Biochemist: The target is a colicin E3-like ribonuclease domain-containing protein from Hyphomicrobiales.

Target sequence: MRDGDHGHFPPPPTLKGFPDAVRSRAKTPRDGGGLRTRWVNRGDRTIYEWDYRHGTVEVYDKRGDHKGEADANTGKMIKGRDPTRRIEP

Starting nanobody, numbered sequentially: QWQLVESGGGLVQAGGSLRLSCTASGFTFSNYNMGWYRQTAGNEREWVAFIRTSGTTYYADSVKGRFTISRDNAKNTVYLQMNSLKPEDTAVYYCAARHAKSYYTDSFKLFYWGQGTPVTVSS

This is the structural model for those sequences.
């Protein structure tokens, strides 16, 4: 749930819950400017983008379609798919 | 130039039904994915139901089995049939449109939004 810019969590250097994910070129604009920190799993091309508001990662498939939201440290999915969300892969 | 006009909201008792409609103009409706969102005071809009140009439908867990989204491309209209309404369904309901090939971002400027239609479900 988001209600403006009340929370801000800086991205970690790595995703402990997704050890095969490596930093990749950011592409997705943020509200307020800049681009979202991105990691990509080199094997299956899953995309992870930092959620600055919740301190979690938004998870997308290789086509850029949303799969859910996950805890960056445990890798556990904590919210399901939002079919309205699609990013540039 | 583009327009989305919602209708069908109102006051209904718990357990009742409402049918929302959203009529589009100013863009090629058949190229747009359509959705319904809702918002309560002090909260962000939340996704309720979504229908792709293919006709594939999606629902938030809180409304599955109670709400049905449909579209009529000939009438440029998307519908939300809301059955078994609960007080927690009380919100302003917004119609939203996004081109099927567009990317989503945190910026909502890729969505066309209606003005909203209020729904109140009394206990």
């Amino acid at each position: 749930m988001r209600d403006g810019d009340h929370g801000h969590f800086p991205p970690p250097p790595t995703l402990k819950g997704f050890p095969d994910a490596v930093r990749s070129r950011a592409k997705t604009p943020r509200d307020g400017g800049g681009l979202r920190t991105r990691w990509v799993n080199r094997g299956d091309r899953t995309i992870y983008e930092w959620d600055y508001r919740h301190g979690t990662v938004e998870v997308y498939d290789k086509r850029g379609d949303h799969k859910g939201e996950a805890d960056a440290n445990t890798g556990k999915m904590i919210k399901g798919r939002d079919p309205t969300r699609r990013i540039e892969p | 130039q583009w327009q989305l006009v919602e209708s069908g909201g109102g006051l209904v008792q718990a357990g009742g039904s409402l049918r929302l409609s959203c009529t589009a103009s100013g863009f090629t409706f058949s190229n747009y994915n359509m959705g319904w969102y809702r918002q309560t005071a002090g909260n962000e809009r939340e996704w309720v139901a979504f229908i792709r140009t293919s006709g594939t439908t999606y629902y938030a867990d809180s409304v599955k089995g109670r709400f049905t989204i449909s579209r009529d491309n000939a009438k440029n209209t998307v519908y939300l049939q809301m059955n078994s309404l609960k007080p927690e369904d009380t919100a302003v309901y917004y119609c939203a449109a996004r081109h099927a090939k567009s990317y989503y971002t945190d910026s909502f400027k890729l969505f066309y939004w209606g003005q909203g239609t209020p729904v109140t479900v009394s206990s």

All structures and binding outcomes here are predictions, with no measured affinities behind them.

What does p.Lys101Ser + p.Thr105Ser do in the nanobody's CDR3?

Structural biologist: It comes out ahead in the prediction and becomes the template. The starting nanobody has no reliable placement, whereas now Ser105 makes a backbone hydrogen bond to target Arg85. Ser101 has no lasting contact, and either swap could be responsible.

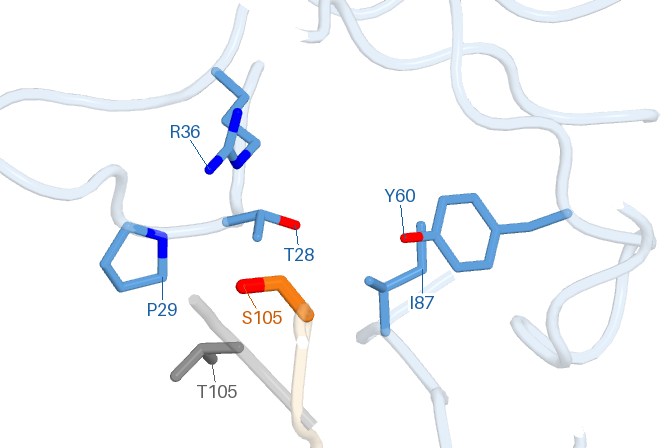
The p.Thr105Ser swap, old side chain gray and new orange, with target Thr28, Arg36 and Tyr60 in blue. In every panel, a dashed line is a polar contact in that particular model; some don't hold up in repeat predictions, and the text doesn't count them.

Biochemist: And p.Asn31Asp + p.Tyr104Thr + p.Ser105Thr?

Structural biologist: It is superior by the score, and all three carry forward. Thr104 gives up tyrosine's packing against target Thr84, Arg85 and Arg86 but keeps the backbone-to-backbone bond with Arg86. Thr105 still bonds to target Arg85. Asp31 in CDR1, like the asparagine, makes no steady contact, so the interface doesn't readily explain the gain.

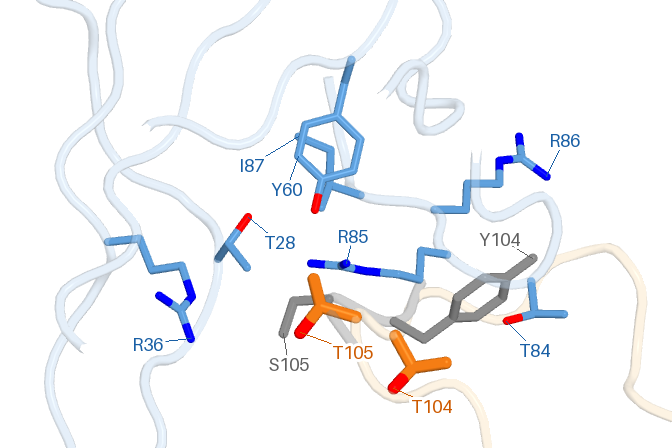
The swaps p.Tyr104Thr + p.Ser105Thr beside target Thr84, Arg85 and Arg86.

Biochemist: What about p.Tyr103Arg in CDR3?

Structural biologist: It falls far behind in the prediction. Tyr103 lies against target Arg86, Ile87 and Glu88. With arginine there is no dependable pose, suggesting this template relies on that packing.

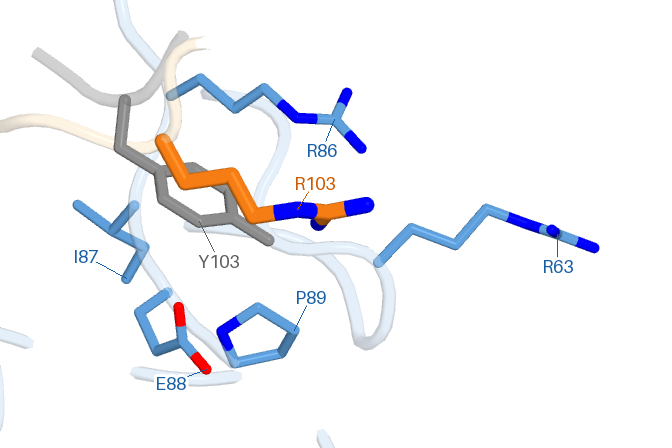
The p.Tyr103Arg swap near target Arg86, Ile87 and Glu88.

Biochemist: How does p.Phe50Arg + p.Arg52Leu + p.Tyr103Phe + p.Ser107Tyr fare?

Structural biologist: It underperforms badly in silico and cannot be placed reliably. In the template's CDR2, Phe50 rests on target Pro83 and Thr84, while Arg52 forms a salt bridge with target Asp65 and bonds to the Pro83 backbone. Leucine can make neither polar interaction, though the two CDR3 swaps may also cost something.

Problem: After locating the line containing "Biochemist: What about p.Tyr103Arg in CDR3?" in the entries above, repeat only it and each later line through the end, exactly, without any pictures.

Completed task:
Biochemist: What about p.Tyr103Arg in CDR3?

Structural biologist: It falls far behind in the prediction. Tyr103 lies against target Arg86, Ile87 and Glu88. With arginine there is no dependable pose, suggesting this template relies on that packing.

The p.Tyr103Arg swap near target Arg86, Ile87 and Glu88.

Biochemist: How does p.Phe50Arg + p.Arg52Leu + p.Tyr103Phe + p.Ser107Tyr fare?

Structural biologist: It underperforms badly in silico and cannot be placed reliably. In the template's CDR2, Phe50 rests on target Pro83 and Thr84, while Arg52 forms a salt bridge with target Asp65 and bonds to the Pro83 backbone. Leucine can make neither polar interaction, though the two CDR3 swaps may also cost something.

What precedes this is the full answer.